Items from a data source
____________________

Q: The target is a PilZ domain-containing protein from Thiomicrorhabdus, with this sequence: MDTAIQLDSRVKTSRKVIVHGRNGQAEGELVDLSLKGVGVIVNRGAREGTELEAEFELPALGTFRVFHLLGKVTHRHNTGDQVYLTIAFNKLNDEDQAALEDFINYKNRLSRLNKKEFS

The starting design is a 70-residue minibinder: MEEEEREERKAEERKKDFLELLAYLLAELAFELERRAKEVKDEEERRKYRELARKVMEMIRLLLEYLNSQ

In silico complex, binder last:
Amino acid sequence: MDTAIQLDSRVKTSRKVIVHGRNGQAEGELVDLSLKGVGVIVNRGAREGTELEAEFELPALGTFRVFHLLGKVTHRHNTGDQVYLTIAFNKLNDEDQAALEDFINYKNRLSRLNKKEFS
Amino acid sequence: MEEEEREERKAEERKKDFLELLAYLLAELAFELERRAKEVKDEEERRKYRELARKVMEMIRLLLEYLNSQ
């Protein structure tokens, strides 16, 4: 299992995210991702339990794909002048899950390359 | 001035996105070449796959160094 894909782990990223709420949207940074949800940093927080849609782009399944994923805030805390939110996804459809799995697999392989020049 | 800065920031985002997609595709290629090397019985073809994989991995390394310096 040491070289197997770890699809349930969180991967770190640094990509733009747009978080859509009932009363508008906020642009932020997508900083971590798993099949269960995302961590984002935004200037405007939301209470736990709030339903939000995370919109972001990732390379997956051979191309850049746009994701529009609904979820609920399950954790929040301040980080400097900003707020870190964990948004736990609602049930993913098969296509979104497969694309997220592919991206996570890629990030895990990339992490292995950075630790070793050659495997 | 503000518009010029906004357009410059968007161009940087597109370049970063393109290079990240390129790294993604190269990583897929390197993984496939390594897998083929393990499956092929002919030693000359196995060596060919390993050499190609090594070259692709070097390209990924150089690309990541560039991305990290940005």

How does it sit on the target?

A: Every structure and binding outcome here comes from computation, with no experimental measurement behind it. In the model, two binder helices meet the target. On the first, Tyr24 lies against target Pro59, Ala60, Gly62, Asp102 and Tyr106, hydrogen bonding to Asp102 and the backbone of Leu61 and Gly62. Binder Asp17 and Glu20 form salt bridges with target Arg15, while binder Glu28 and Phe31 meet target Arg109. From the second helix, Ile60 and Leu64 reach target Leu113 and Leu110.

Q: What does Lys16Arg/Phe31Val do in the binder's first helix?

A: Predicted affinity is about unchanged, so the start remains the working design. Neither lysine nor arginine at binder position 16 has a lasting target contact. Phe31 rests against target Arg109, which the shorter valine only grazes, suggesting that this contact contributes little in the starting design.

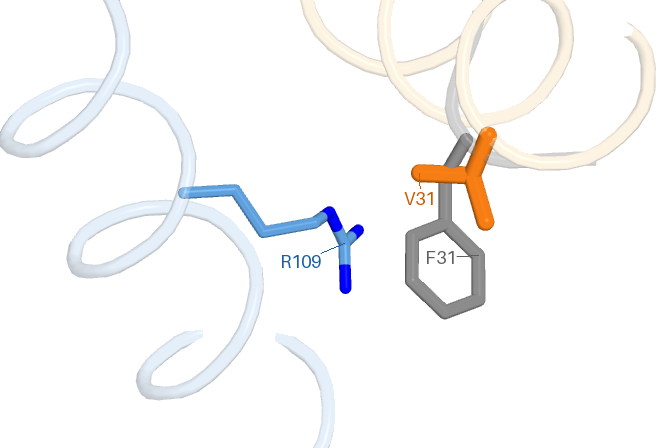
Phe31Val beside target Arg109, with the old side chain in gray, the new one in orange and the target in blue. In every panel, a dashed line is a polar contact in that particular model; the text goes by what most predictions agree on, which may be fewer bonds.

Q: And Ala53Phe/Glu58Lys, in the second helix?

____________________

• [Exercise requirements]: Which lines of the records above hold the word "MDTAIQLDSRVKTSRKVIVHGRNGQAEGELVDLSLKGVGVIVNRGAREGTELEAEFELPALGTFRVFHLLGKVTHRHNTGDQVYLTIAFNKLNDEDQAALEDFINYKNRLSRLNKKEFS"? Copy each one out.

• [Result for this exercise]:
Q: The target is a PilZ domain-containing protein from Thiomicrorhabdus, with this sequence: MDTAIQLDSRVKTSRKVIVHGRNGQAEGELVDLSLKGVGVIVNRGAREGTELEAEFELPALGTFRVFHLLGKVTHRHNTGDQVYLTIAFNKLNDEDQAALEDFINYKNRLSRLNKKEFS
Amino acid sequence: MDTAIQLDSRVKTSRKVIVHGRNGQAEGELVDLSLKGVGVIVNRGAREGTELEAEFELPALGTFRVFHLLGKVTHRHNTGDQVYLTIAFNKLNDEDQAALEDFINYKNRLSRLNKKEFS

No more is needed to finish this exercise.